Elissa Malespina, a school librarian and the parent one of the eighth graders who declined the photo op, said that she is proud of her son.
“I am so proud of my son and 1/2 the 8th grade at South Orange Middle School,” Malespina wrote on Facebook. “They went to D.C. on a field trip and toured the Capitol building. The kids had a chance to have their picture taken with Paul Ryan and over half the class choose not to, including my son! What a powerful statement.”
“I can’t take a picture with someone who supports a budget that would destroy public education and would leave 23 million people without healthcare,” Matthew Malespina, a student at the school, told The Village Green.
“It’s not just a picture,” student Matthew told ABC News. “It’s being associated with a person who puts his party before his country.”
“I think that taking the picture represents that you agree with the same political views and I don’t agree with his political views so I chose not to be in it,” eighth grader Wendy Weeks said.

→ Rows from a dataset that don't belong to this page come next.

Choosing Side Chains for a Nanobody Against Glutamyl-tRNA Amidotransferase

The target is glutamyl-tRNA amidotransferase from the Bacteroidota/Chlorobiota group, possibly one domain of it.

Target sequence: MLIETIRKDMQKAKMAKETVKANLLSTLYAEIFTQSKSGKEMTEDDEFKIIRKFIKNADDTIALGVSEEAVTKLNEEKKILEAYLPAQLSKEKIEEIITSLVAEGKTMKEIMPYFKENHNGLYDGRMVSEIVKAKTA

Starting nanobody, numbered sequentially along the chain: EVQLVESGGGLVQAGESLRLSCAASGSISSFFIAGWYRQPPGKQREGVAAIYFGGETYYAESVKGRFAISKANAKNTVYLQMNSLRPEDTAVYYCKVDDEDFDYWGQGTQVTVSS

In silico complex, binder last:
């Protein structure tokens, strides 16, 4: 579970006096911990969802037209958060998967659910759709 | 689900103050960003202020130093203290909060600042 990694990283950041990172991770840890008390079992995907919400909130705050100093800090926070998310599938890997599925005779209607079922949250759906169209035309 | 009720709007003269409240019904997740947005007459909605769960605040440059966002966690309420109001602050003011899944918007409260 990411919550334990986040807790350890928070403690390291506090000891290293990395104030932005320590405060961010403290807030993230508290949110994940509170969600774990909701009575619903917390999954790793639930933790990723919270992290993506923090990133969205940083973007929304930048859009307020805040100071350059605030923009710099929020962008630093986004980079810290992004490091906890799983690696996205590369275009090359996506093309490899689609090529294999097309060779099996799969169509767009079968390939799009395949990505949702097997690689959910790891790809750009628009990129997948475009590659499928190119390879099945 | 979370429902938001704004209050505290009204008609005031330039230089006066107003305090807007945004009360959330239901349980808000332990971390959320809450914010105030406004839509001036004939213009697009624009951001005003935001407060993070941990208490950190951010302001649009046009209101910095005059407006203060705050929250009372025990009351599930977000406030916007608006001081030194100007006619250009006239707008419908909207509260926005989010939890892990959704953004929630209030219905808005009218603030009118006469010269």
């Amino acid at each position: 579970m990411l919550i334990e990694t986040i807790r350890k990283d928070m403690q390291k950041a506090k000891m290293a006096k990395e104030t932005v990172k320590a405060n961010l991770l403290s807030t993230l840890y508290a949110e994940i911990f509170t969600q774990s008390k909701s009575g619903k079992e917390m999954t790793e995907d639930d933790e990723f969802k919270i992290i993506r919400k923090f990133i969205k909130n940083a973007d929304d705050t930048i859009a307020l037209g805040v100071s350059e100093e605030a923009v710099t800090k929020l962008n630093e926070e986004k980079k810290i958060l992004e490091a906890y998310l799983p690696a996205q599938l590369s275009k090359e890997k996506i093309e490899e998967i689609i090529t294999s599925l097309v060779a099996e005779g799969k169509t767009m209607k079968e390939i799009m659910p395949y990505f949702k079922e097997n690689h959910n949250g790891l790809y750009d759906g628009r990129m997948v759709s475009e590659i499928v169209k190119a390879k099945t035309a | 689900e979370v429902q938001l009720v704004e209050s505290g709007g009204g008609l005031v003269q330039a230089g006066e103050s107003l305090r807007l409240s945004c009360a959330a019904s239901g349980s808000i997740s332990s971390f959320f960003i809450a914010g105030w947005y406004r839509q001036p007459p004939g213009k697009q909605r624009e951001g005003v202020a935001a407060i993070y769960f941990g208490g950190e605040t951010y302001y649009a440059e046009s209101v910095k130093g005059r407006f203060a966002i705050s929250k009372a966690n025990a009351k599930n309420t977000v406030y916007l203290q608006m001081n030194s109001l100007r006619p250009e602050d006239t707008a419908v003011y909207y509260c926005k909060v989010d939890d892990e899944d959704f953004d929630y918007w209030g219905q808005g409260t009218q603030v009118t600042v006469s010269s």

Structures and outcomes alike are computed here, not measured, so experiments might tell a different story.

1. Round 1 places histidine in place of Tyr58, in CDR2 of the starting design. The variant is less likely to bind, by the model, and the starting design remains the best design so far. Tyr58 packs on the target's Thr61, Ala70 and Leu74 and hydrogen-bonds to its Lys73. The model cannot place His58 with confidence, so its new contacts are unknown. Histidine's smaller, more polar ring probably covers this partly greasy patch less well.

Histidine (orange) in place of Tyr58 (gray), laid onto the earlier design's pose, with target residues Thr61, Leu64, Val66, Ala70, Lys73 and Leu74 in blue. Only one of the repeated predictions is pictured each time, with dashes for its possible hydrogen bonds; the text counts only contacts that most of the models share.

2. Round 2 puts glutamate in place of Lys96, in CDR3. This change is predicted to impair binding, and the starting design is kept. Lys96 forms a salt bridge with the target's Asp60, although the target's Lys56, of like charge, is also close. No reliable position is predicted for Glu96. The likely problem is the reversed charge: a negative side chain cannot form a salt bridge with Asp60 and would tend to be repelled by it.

To some of the students, it had to do with Ryan’s association with Donald Trump.
“I didn’t want to be in [the picture] because he believes in most of what Trump believes in,” Louisa Maynard-Parisi, told The Village Green.
Even though their politics might be different from Ryan’s, other students decided to participate.
“I thought it would be interesting to see one of the nation’s lawmakers in person even if I strongly disagree with many of his views,” said Alex Klint, one of the 8th-grader’s said.
Residents weighed in with conflicted feelings.
“I’m sort of torn on this (although each kid has the right to make this choice),” wrote one SOMA resident. “Even though I totally disagree with everything he stands for, he is a legitimately elected official and represents our government at work. Meeting our representatives is an honor for a kid–at least for what the office stands for (even if the person occupying that chair is less than honorable).”
“And I do feel if there had been some conservative school where the kids refused to pose with President Obama, we would have been appalled by that,” the resident added.
Matthew’s mother told the paper, “It is his right as a citizen to do so and I commend him and his fellow students for doing so in a respectful way. Listen to the children they get it.”